Desenvolvido por pesquisadores da Universidade de Sherbrooke, no Canadá, um drone com pequenas 'garras' conseguiu pousar e se fixar em superfícies escorregadias e inclinadas. Este aparelho, denominado Ice Dart, foi criado para pousar em locais onde encontrar um local seguro para aterrissagem é extremamente difícil. As informações sobre esta tecnologia foram publicadas em meados do ano na publicação IEEE Xplore.
Testes em gelos da Islândia
A tecnologia foi testada em icebergs e em uma geleira no sudeste da Islândia. Durante os experimentos, o drone pousou com sucesso em superfícies com inclinação de até 58 graus e com vento de até 30 km/h, demonstrando uma taxa de sucesso de cem por cento.
O Ice Dart é equipado com quatro pernas dispostas em cruz e um sistema de suspensão que amortece o processo de pouso. Os elementos principais de fixação são peças especiais nas pernas — dois pequenos espigões retráteis de tamanhos diferentes, chamados microespigões. Ao entrar em contato com a superfície durante o pouso, esses espigões agarram-se ao gelo, ajudando a manter o Ice Dart.
O mecanismo foi inspirado nas garras dos gatos.
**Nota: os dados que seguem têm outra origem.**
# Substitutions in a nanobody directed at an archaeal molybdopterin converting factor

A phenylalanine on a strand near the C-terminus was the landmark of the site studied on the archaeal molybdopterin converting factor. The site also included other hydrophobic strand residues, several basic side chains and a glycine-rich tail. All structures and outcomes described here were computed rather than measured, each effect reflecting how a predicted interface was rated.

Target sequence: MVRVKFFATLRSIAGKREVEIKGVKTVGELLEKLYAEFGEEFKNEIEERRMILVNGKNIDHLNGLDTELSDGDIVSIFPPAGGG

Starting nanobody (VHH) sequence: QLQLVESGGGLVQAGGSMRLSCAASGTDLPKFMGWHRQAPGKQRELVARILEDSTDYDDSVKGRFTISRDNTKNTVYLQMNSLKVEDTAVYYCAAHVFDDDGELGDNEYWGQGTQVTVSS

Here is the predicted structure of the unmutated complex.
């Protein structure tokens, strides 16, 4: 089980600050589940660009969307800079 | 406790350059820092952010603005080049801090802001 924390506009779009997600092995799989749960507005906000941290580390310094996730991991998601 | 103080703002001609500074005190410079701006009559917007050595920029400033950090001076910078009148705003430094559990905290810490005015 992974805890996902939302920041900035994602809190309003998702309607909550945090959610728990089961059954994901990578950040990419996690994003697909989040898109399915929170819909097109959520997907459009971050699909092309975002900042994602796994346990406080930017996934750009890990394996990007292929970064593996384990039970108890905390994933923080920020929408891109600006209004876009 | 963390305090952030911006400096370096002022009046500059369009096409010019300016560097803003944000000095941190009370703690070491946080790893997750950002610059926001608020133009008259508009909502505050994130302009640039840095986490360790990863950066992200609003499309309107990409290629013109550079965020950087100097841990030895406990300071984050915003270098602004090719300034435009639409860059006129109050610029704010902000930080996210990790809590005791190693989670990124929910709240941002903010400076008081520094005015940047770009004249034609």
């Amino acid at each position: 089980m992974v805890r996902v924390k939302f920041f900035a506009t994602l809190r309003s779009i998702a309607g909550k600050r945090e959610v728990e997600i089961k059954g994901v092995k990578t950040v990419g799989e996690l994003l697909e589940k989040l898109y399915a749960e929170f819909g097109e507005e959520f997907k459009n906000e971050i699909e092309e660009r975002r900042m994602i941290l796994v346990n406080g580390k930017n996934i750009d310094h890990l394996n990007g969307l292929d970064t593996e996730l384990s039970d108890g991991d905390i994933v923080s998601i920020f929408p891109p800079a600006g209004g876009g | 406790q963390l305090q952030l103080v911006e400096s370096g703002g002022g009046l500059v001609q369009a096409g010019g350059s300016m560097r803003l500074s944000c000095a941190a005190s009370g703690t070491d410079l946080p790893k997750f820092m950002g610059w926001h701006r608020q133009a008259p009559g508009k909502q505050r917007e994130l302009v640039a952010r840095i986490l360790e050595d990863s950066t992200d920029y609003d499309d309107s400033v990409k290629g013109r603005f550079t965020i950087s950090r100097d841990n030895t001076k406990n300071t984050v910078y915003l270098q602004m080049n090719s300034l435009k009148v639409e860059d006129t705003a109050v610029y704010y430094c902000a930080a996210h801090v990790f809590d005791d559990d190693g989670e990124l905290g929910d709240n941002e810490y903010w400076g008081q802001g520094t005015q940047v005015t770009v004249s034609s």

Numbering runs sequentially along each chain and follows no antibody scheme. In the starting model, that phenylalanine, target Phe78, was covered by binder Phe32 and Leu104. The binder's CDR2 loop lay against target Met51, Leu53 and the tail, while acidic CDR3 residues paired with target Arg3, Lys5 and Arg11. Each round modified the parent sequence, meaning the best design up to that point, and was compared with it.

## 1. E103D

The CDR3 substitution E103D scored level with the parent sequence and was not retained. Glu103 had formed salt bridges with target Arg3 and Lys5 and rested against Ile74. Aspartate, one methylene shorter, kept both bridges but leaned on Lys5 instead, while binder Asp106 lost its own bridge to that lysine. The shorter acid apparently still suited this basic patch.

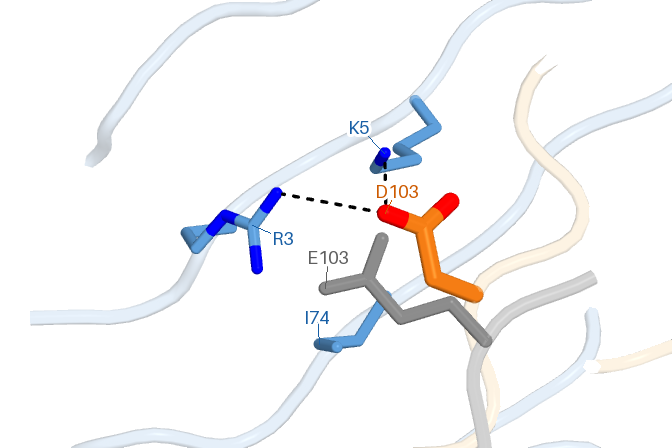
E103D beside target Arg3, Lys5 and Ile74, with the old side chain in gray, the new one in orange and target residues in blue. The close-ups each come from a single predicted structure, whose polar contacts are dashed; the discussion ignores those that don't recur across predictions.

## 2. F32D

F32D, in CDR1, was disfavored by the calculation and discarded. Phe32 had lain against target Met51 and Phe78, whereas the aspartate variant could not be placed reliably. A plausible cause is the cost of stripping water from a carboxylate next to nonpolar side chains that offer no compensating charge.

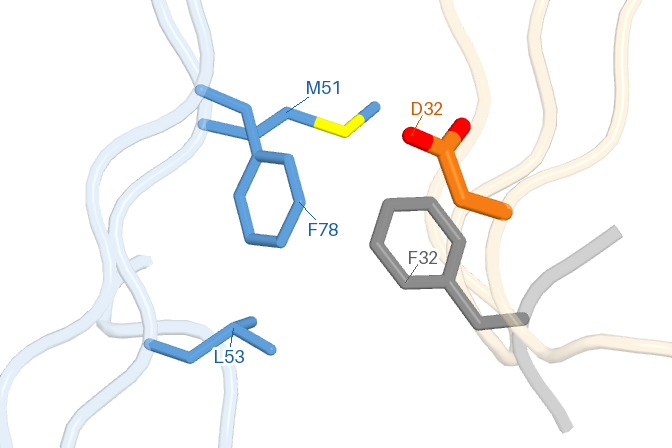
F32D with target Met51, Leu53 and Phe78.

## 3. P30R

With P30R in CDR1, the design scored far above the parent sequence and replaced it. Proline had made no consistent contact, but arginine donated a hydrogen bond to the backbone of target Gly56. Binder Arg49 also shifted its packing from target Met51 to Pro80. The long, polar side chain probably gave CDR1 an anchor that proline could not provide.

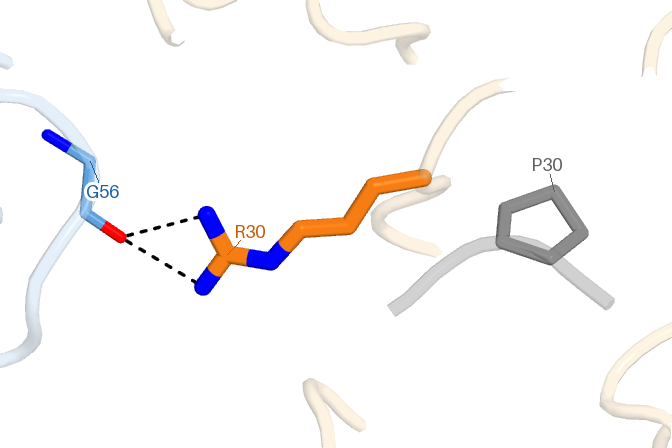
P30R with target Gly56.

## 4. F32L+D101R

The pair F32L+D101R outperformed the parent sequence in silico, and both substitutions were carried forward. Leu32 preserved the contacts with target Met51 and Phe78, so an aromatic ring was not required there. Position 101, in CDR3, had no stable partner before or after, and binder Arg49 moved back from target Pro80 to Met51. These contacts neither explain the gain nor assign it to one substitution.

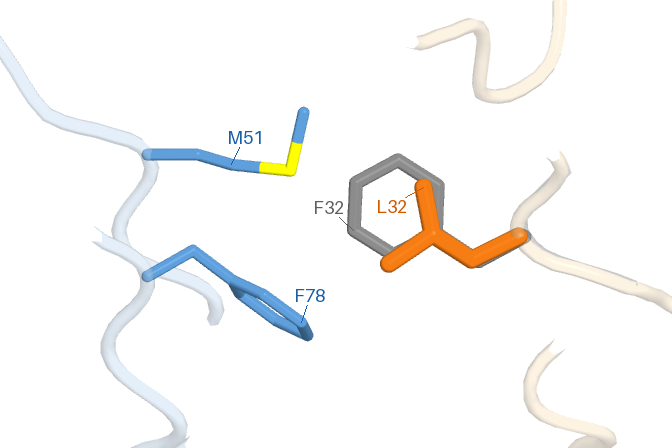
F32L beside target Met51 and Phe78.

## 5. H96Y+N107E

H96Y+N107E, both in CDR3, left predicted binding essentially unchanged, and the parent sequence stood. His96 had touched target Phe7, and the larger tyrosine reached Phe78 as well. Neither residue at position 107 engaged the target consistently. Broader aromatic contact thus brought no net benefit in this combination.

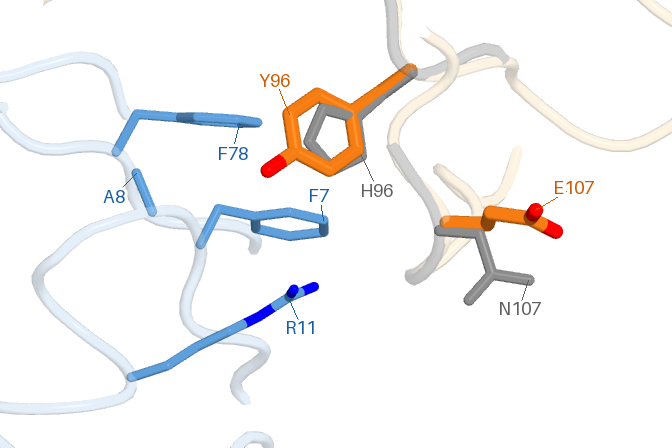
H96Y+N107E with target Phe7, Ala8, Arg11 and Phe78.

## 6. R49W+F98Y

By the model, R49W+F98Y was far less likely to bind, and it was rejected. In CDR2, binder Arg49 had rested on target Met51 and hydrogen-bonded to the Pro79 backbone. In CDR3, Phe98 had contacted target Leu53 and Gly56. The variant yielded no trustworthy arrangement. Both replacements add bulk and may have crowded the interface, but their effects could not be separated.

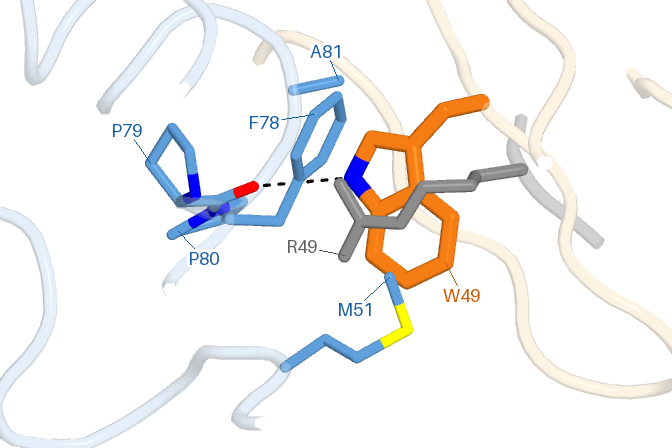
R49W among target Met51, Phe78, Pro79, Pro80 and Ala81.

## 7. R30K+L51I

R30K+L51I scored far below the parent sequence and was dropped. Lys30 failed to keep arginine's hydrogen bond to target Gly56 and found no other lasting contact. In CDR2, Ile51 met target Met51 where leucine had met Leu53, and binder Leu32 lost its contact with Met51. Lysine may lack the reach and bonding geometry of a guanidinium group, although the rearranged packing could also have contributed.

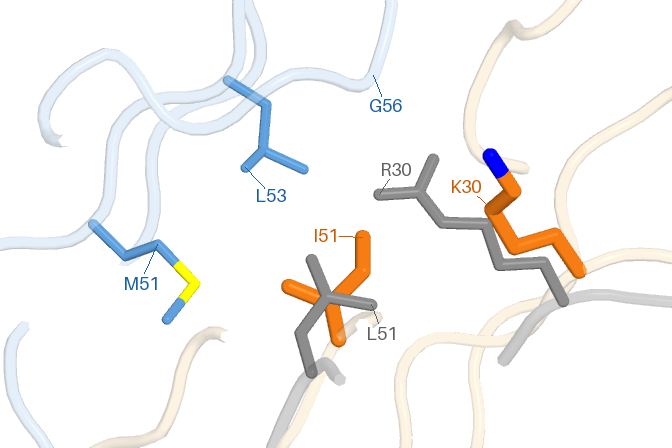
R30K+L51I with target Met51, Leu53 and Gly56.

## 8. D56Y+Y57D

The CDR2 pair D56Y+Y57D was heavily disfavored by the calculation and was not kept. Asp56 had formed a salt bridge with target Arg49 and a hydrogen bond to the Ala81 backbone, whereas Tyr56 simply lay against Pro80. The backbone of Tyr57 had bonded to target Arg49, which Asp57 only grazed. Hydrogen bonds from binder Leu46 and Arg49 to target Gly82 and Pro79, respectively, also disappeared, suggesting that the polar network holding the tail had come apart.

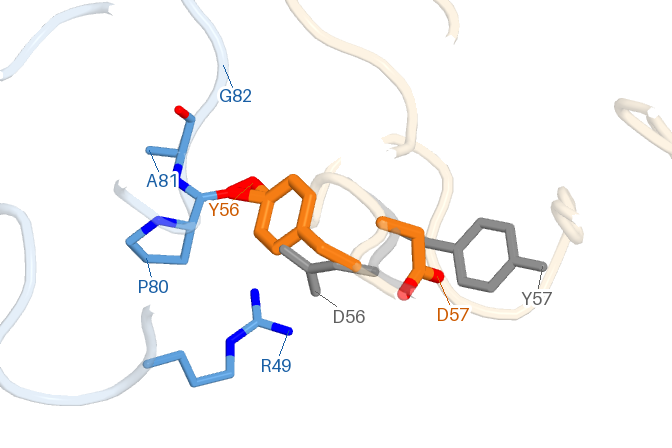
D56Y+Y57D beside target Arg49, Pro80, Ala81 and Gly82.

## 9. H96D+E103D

A ideia dos pesquisadores era ativar os espigões durante o pouso, independentemente da orientação do drone ou das características da superfície. Os espigões em cada perna têm tamanhos diferentes, permitindo que o drone se adapte a superfícies inclinadas: o maior é usado quando é necessário mais esforço para manter o equipamento, e o menor onde a pressão é menor.
O Ice Dart pesa 2,65 kg e possui uma estrutura de fibra de carbono. Durante os testes na geleira Fjallsjökull, na Islândia, o drone atingiu velocidades de até 10 km/h. Os experimentos foram realizados em temperaturas entre 0 °C e 10 °C e sob ventos fortes.
Perspectivas de uso da tecnologia
Para os cientistas, a possibilidade de pousar em vez de voar continuamente pode mudar os métodos de aplicação de drones em campo. No solo, o equipamento consome significativamente menos energia, o que garante períodos de observação mais longos. No caso de icebergs, isso permitirá que o Ice Dart permaneça no local por dias ou meses, fornecendo um monitoramento mais detalhado do que voos rápidos.
Além disso, esta tecnologia pode complementar os métodos existentes de detecção de icebergs, utilizados por satélites e navios. De acordo com o artigo, o drone pode ser potencialmente usado também em formações de gelo que são difíceis de rastrear por outros métodos.
Os desenvolvedores planejam aprimorar ainda mais o Ice Dart. Entre os objetivos futuros estão garantir a seleção autônoma de um local adequado para pouso e desenvolver um sistema de decolagem de emergência.